A couple of weeks ago, I wrote about the Bolognese pasta sauce recipe I snapped up from an O magazine. Let's admit it, the recipe looks awfully intimidating to carry out. But really, when you get past the thought of it taking four hours to make, cooking it is child's play. The best part of it is that you will not get crucified by your siblings when you make them wait for dinner until 11 p.m. on the promise that they will have the best spaghetti they will ever taste in their entire life.

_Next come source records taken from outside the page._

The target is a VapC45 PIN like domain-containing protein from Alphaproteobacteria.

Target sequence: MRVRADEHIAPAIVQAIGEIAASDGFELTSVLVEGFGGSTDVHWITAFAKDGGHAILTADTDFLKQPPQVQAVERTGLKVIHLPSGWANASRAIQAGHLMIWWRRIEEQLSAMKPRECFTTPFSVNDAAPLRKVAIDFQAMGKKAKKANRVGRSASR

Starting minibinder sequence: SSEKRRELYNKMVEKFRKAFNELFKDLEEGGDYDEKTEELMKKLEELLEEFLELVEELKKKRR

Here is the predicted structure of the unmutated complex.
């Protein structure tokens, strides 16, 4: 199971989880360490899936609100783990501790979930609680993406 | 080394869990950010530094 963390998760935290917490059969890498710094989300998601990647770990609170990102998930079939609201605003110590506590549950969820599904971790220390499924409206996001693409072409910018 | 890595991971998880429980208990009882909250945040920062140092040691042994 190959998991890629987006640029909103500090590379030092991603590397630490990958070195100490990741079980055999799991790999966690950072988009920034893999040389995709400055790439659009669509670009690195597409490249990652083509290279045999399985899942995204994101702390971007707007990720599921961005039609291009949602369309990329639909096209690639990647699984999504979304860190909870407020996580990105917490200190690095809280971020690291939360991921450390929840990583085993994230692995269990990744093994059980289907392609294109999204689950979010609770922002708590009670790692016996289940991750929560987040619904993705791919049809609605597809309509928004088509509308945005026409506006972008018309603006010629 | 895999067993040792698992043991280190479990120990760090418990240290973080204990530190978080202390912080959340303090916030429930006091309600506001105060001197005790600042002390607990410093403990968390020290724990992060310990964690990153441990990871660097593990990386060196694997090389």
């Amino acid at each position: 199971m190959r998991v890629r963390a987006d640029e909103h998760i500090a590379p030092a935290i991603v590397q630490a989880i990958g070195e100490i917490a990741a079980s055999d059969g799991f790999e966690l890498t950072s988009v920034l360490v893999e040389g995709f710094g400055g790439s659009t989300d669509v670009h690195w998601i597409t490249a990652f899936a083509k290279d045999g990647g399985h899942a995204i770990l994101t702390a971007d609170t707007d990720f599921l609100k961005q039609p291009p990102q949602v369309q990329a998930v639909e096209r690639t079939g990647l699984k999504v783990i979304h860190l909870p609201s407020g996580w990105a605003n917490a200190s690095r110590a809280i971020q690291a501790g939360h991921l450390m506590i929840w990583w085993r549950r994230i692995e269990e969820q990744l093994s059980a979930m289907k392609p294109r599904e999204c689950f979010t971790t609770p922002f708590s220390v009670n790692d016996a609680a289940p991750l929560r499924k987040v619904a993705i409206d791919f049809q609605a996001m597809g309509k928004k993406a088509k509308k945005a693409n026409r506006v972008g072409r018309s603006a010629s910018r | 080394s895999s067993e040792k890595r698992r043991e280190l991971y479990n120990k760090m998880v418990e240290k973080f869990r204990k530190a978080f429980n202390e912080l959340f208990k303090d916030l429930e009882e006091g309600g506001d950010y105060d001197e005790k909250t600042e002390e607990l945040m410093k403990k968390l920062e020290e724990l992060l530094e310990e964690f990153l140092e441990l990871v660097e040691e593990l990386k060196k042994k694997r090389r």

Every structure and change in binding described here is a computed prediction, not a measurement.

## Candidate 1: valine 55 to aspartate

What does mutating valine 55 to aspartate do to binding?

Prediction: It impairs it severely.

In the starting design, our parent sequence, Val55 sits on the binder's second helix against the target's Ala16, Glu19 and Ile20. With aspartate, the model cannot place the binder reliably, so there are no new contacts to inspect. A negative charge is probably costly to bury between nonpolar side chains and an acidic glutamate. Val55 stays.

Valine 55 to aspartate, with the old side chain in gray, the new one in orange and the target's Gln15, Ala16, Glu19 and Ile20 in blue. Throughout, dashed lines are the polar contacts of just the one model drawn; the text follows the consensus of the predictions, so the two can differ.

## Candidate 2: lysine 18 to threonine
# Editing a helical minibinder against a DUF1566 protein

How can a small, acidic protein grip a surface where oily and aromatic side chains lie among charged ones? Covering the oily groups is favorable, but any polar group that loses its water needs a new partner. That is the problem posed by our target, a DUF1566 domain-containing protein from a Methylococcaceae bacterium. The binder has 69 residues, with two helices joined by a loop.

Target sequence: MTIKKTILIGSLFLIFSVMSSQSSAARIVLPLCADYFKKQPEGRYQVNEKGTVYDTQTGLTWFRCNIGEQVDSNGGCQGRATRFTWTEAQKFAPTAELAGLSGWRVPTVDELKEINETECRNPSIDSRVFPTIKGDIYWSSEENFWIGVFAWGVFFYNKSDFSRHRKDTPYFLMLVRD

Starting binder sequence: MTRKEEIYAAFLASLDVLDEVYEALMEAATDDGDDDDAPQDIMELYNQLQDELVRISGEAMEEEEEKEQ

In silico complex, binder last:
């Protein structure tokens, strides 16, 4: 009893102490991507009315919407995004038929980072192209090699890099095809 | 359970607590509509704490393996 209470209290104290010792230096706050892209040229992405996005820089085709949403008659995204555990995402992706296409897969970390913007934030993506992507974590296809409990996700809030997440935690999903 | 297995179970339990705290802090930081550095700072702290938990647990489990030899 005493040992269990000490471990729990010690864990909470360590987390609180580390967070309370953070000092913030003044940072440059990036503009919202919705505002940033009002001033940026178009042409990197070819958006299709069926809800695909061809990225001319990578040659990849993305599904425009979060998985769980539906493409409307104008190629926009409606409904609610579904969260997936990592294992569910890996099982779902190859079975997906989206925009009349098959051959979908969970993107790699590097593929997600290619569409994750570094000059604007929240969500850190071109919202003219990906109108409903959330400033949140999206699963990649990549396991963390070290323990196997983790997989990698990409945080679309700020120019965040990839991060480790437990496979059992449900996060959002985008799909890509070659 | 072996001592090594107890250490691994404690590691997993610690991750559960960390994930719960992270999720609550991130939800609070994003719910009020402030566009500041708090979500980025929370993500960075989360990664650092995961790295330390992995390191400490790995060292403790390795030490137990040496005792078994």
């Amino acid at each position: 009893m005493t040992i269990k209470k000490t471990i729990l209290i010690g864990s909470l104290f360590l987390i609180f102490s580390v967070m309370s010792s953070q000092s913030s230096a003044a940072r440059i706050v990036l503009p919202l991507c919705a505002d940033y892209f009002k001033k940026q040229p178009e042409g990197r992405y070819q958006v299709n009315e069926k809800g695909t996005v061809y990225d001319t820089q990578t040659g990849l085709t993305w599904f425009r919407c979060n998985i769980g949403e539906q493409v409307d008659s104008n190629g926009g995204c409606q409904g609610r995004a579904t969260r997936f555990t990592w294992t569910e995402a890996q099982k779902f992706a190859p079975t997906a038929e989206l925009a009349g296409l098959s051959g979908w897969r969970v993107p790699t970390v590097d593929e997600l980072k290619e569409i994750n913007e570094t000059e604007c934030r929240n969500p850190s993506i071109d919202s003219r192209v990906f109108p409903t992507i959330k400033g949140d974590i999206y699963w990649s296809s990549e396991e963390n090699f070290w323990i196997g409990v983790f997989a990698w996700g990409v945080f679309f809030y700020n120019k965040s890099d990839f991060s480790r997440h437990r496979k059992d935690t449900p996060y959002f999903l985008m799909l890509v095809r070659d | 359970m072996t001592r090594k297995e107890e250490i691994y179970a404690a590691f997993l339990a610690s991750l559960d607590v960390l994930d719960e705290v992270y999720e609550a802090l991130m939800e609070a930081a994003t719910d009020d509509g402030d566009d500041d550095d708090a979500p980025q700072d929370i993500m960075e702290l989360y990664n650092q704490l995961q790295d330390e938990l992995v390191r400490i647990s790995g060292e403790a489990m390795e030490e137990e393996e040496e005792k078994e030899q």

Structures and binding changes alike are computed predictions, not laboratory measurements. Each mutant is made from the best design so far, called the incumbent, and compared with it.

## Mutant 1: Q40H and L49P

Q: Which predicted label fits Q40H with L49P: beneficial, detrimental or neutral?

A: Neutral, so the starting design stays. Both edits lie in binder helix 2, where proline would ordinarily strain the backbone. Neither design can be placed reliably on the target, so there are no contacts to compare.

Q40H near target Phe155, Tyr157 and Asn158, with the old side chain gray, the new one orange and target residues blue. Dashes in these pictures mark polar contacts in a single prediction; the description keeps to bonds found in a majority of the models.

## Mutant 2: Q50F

I'd been meaning to try the Bolognese recipe ever since I got it but I guess I was waiting for an occasion special enough that's worth slaving away in the kitchen for four hours for. The family event two days ago, fell in that "special occasion" category so right after work, I drove straight to the supermarket to do some grocery shopping. Having thought about making the dish on the fly, I did not have the foresight to print out the recipe so I had to go online with my 3G phone to get it. It's a good thing nowadays, people no longer look at you funny when you're staring at your cellphone while you push around a shopping cart in the grocery.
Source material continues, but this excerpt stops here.